Debate on a Covenant for the Anglican Communion
Wednesday 13th February 2008Archbishop's Contribution at the General Synod
I wanted to make three points as briefly as I can, partly in response, partly to open up one dimension of the language of covenant itself.
The first point is what we heard concerning mechanisms of exclusion. That is a very unpleasant term, and I agree with those who said that they feel that discomfort and that unpleasantness in it. Behind it lies the very difficult but I think unavoidable question 'Are there limits plurality infinitely extendable?' Put in those terms I doubt whether we would any of us say that they were, but our problem in the Communion is that there are some things we know we can disagree about and that some things we don't quite know that we can disagree about. I'm tempted to quote Donald Rumsfeld wasn't it on 'known unknowns' and 'unknown unknowns' and all that so on; but I think it would be a dangerous assumption that there are no areas where that question doesn't arise, the question of limits.
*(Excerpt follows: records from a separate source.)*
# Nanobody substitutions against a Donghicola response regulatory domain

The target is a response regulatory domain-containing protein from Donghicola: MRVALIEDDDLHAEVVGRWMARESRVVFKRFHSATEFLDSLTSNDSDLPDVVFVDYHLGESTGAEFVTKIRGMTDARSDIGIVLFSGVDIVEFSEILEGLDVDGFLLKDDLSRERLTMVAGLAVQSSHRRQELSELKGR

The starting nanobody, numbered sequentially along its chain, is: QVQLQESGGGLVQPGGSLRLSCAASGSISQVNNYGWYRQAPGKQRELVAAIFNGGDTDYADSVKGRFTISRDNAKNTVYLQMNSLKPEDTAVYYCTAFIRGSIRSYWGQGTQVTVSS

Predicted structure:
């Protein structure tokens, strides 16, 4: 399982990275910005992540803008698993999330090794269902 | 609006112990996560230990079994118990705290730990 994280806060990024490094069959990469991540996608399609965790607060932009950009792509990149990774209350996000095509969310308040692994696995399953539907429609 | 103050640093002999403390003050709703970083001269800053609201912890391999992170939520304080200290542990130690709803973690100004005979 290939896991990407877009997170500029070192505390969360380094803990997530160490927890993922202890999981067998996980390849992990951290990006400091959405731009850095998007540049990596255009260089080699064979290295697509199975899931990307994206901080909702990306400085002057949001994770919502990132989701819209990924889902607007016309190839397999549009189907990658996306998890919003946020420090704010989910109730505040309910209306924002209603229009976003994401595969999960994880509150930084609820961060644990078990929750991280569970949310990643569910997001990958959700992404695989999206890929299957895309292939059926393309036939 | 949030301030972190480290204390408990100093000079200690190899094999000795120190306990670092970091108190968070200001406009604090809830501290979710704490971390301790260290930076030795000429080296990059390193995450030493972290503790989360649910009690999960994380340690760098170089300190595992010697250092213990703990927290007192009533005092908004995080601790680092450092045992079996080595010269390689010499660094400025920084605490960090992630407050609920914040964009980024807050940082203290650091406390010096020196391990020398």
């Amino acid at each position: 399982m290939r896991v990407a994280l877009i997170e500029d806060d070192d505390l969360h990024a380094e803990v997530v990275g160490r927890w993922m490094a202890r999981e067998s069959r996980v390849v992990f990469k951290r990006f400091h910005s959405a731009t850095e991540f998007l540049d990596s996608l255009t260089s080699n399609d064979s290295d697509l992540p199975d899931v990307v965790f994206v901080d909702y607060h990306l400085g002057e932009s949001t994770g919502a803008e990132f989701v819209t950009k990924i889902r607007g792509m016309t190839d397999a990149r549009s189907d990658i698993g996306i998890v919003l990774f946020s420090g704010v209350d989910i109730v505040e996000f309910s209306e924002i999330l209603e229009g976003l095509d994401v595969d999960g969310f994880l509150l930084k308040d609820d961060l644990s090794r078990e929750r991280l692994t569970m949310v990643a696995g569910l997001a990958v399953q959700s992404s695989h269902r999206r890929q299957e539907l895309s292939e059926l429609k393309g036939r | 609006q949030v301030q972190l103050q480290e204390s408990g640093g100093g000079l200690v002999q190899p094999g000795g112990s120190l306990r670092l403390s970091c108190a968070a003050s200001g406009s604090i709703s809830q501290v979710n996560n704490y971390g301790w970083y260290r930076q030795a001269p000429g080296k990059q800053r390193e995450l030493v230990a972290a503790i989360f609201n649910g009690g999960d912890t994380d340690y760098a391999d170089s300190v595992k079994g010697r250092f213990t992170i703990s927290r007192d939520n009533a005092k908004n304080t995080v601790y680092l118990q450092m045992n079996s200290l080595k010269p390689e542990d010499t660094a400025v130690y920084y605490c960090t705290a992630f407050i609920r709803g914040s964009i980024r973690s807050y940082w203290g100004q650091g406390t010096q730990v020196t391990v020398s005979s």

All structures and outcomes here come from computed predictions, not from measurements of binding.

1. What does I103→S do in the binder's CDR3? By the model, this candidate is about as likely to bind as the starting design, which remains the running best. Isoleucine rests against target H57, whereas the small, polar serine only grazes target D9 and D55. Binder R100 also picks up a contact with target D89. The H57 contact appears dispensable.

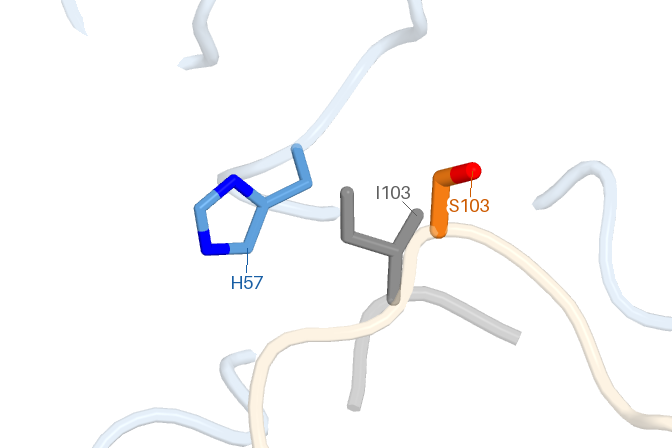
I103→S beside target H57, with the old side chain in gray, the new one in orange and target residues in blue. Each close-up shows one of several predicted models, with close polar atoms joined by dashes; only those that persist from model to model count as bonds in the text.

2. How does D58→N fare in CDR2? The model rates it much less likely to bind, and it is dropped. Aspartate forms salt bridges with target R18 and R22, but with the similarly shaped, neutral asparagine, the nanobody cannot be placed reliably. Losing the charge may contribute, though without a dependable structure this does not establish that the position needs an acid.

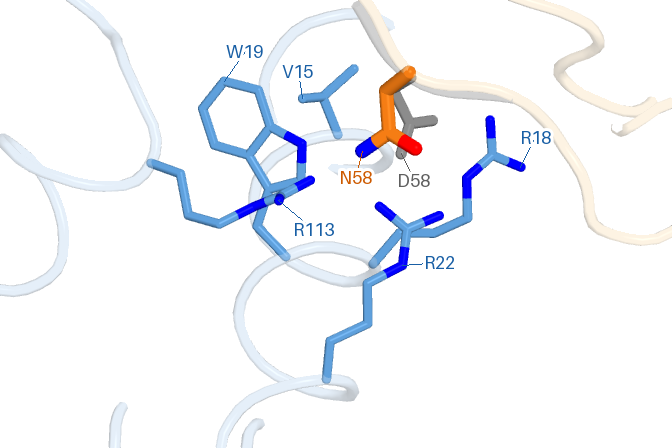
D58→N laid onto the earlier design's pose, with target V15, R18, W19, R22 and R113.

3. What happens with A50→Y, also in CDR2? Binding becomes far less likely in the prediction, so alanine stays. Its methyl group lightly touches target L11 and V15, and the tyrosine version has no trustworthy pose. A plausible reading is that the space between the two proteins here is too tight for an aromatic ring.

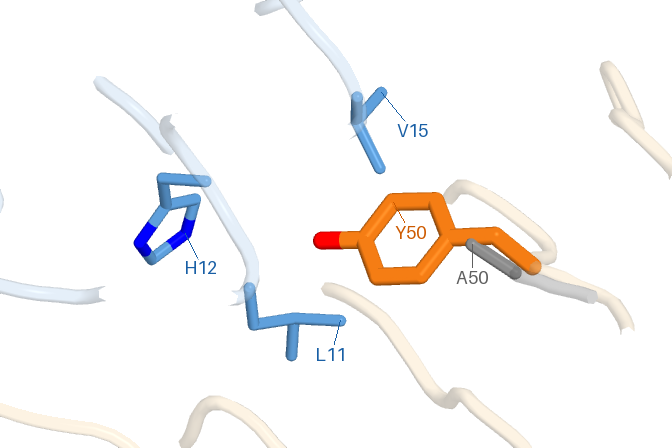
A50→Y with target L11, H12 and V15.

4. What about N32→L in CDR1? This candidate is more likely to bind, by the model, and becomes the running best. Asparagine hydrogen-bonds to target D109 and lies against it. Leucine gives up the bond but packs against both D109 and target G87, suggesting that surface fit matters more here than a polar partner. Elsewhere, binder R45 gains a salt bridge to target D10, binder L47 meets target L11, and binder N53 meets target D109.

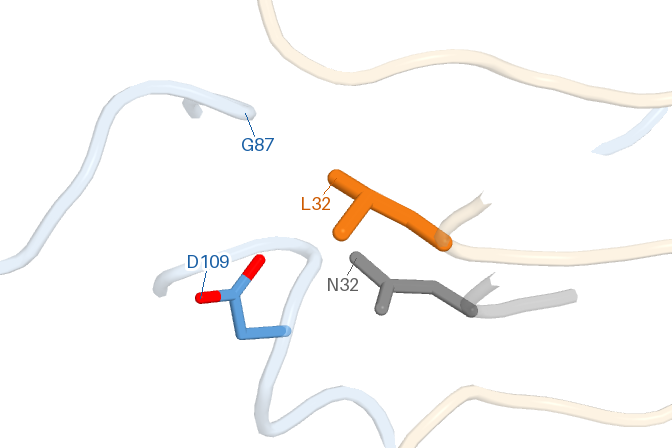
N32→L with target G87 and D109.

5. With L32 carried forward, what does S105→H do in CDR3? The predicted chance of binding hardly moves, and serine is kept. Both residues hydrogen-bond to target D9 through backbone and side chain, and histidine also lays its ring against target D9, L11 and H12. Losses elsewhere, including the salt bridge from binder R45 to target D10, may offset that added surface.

Second in relation to exclusion, as Tim Dakin has, I think hinted, there is an issue in the Communion about who speaks for whom; who speaks for the Communion and that's felt very acutely by those who, as we were reminded in some of the earlier speeches is very felt very acutely, who don't feel they've got the same sort of access as other churches to means of communication, to the English language, that sort of thing. Some of the energy and some of the abrasion in this question of limits and exclusion does come from that set of issues around power, and I think we had better be aware of that. Next; I wanted to say just a word about the practicalities of the Archbishop of Canterbury's position; now I have a lot of sympathy with what the bishop of Chelmsford said about this, and I did want to say that in some circumstances it can be a saving of energy rather than otherwise if you know what you can't do or what you're supposed to do rather than being endlessly at the mercies of fantasies and projections about what an Archbishop of Canterbury ought to do, and I just mention that in passing.
More substantively and finally, just a word about the nature of Covenant. As I understand the biblical concept, Covenant is about the self-giving, the absolute self-giving of God, which calls out a self-giving on the part of human beings to whom God's love is given. And when that response of self giving love on the human side becomes inadequate, corrupted, idle or just something that involved rejection, then something is fractured that has to be rebuilt. Not giving in response to God's giving has consequences and in our relations with one another we try I think in the Church and I think the emphasis is biblical position, we try to find ways of mutual self-giving which in some ways keep alive, alert us to the depths of God's own self-giving and you can say that a covenant relationship between Christians is a promise to be willing to be converted by each other. I think that works ecumenically and in the communion as well. But that's why I think the word covenant is not so wildly inappropriate as all that.
Bracketing for a moment the details of the exclusionary issue – though it's important and as I hinted at the beginning; not something I want to ignore; bracketing that for a moment, I think we ought to be excited and enthused by the notion that our Anglican family might just find new life and new vigour if it were prepared very consciously and prayerfully to make the sort of commitments to each other within the family that involved the willingness to be converted by each other, and therefore to see our relations within the communion not as a constant struggle of power and leverage but something deeper.